WHAT YOU WILL DO: An exact transcription of all the data is required; the pictures are to be left out.

[Start of Attachment]

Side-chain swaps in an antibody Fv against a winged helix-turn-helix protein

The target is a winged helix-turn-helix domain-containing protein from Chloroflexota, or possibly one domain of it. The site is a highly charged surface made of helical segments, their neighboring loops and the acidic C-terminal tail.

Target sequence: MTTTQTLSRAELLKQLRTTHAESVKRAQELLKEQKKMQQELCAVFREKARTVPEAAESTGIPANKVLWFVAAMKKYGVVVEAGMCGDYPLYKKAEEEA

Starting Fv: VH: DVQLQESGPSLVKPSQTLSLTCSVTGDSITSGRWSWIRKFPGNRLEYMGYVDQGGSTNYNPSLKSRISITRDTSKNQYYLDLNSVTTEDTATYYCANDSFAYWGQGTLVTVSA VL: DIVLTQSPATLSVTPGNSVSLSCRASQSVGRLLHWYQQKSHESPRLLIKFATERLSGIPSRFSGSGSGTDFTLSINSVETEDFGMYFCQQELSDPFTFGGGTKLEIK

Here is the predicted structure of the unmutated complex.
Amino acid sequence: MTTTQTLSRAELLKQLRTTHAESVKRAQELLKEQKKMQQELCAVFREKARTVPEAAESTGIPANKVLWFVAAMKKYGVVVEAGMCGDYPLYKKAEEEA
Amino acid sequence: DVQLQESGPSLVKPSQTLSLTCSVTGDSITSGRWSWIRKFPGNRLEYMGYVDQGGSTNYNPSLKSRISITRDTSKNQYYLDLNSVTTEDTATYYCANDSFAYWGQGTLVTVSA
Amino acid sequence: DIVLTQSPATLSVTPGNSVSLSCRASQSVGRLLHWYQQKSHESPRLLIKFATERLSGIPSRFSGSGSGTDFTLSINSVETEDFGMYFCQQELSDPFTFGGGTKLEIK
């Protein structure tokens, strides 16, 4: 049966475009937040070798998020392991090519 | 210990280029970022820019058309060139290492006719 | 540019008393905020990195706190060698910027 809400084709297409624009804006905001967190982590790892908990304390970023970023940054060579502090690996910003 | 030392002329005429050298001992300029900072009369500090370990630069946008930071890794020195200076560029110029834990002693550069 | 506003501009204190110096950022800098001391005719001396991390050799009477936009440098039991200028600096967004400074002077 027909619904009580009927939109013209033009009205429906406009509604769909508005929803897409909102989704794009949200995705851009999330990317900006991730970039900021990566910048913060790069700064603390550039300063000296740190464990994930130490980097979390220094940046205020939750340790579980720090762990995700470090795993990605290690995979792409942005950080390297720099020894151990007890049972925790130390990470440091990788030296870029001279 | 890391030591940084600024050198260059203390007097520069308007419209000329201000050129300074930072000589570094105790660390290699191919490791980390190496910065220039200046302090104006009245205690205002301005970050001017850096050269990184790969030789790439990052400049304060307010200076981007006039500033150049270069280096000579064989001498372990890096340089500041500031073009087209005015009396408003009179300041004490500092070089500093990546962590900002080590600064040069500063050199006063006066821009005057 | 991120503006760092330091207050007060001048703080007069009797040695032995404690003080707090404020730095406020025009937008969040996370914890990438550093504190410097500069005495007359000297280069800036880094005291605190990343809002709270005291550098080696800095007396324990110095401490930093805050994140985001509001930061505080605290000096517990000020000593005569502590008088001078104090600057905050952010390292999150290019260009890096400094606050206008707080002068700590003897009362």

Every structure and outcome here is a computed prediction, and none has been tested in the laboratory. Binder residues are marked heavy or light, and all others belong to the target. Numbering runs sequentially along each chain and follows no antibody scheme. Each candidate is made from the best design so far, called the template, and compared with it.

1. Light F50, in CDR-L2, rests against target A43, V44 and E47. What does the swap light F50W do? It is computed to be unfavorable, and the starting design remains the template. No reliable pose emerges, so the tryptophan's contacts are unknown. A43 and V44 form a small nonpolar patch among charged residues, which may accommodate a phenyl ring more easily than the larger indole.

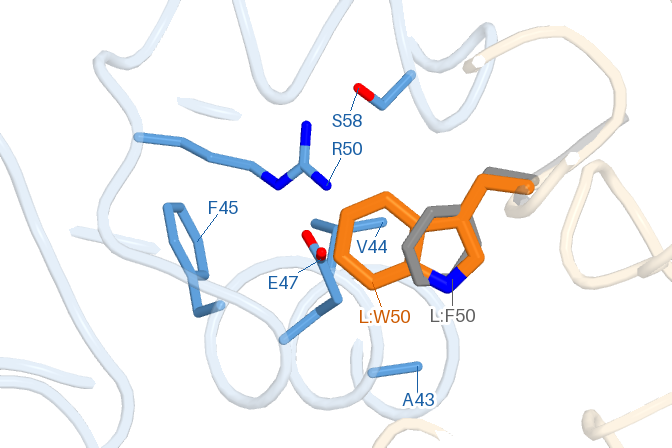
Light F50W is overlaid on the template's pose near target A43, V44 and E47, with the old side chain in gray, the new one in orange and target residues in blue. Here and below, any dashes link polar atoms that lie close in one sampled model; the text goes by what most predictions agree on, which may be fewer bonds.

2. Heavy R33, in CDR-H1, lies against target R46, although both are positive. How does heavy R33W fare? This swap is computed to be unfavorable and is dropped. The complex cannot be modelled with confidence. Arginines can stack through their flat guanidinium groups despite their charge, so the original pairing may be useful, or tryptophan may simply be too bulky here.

[End of Attachment]

YOUR SOLUTION:
Side-chain swaps in an antibody Fv against a winged helix-turn-helix protein

The target is a winged helix-turn-helix domain-containing protein from Chloroflexota, or possibly one domain of it. The site is a highly charged surface made of helical segments, their neighboring loops and the acidic C-terminal tail.

Target sequence: MTTTQTLSRAELLKQLRTTHAESVKRAQELLKEQKKMQQELCAVFREKARTVPEAAESTGIPANKVLWFVAAMKKYGVVVEAGMCGDYPLYKKAEEEA

Starting Fv: VH: DVQLQESGPSLVKPSQTLSLTCSVTGDSITSGRWSWIRKFPGNRLEYMGYVDQGGSTNYNPSLKSRISITRDTSKNQYYLDLNSVTTEDTATYYCANDSFAYWGQGTLVTVSA VL: DIVLTQSPATLSVTPGNSVSLSCRASQSVGRLLHWYQQKSHESPRLLIKFATERLSGIPSRFSGSGSGTDFTLSINSVETEDFGMYFCQQELSDPFTFGGGTKLEIK

Here is the predicted structure of the unmutated complex.
Amino acid sequence: MTTTQTLSRAELLKQLRTTHAESVKRAQELLKEQKKMQQELCAVFREKARTVPEAAESTGIPANKVLWFVAAMKKYGVVVEAGMCGDYPLYKKAEEEA
Amino acid sequence: DVQLQESGPSLVKPSQTLSLTCSVTGDSITSGRWSWIRKFPGNRLEYMGYVDQGGSTNYNPSLKSRISITRDTSKNQYYLDLNSVTTEDTATYYCANDSFAYWGQGTLVTVSA
Amino acid sequence: DIVLTQSPATLSVTPGNSVSLSCRASQSVGRLLHWYQQKSHESPRLLIKFATERLSGIPSRFSGSGSGTDFTLSINSVETEDFGMYFCQQELSDPFTFGGGTKLEIK
């Protein structure tokens, strides 16, 4: 049966475009937040070798998020392991090519 | 210990280029970022820019058309060139290492006719 | 540019008393905020990195706190060698910027 809400084709297409624009804006905001967190982590790892908990304390970023970023940054060579502090690996910003 | 030392002329005429050298001992300029900072009369500090370990630069946008930071890794020195200076560029110029834990002693550069 | 506003501009204190110096950022800098001391005719001396991390050799009477936009440098039991200028600096967004400074002077 027909619904009580009927939109013209033009009205429906406009509604769909508005929803897409909102989704794009949200995705851009999330990317900006991730970039900021990566910048913060790069700064603390550039300063000296740190464990994930130490980097979390220094940046205020939750340790579980720090762990995700470090795993990605290690995979792409942005950080390297720099020894151990007890049972925790130390990470440091990788030296870029001279 | 890391030591940084600024050198260059203390007097520069308007419209000329201000050129300074930072000589570094105790660390290699191919490791980390190496910065220039200046302090104006009245205690205002301005970050001017850096050269990184790969030789790439990052400049304060307010200076981007006039500033150049270069280096000579064989001498372990890096340089500041500031073009087209005015009396408003009179300041004490500092070089500093990546962590900002080590600064040069500063050199006063006066821009005057 | 991120503006760092330091207050007060001048703080007069009797040695032995404690003080707090404020730095406020025009937008969040996370914890990438550093504190410097500069005495007359000297280069800036880094005291605190990343809002709270005291550098080696800095007396324990110095401490930093805050994140985001509001930061505080605290000096517990000020000593005569502590008088001078104090600057905050952010390292999150290019260009890096400094606050206008707080002068700590003897009362």

Every structure and outcome here is a computed prediction, and none has been tested in the laboratory. Binder residues are marked heavy or light, and all others belong to the target. Numbering runs sequentially along each chain and follows no antibody scheme. Each candidate is made from the best design so far, called the template, and compared with it.

1. Light F50, in CDR-L2, rests against target A43, V44 and E47. What does the swap light F50W do? It is computed to be unfavorable, and the starting design remains the template. No reliable pose emerges, so the tryptophan's contacts are unknown. A43 and V44 form a small nonpolar patch among charged residues, which may accommodate a phenyl ring more easily than the larger indole.

Light F50W is overlaid on the template's pose near target A43, V44 and E47, with the old side chain in gray, the new one in orange and target residues in blue. Here and below, any dashes link polar atoms that lie close in one sampled model; the text goes by what most predictions agree on, which may be fewer bonds.

2. Heavy R33, in CDR-H1, lies against target R46, although both are positive. How does heavy R33W fare? This swap is computed to be unfavorable and is dropped. The complex cannot be modelled with confidence. Arginines can stack through their flat guanidinium groups despite their charge, so the original pairing may be useful, or tryptophan may simply be too bulky here.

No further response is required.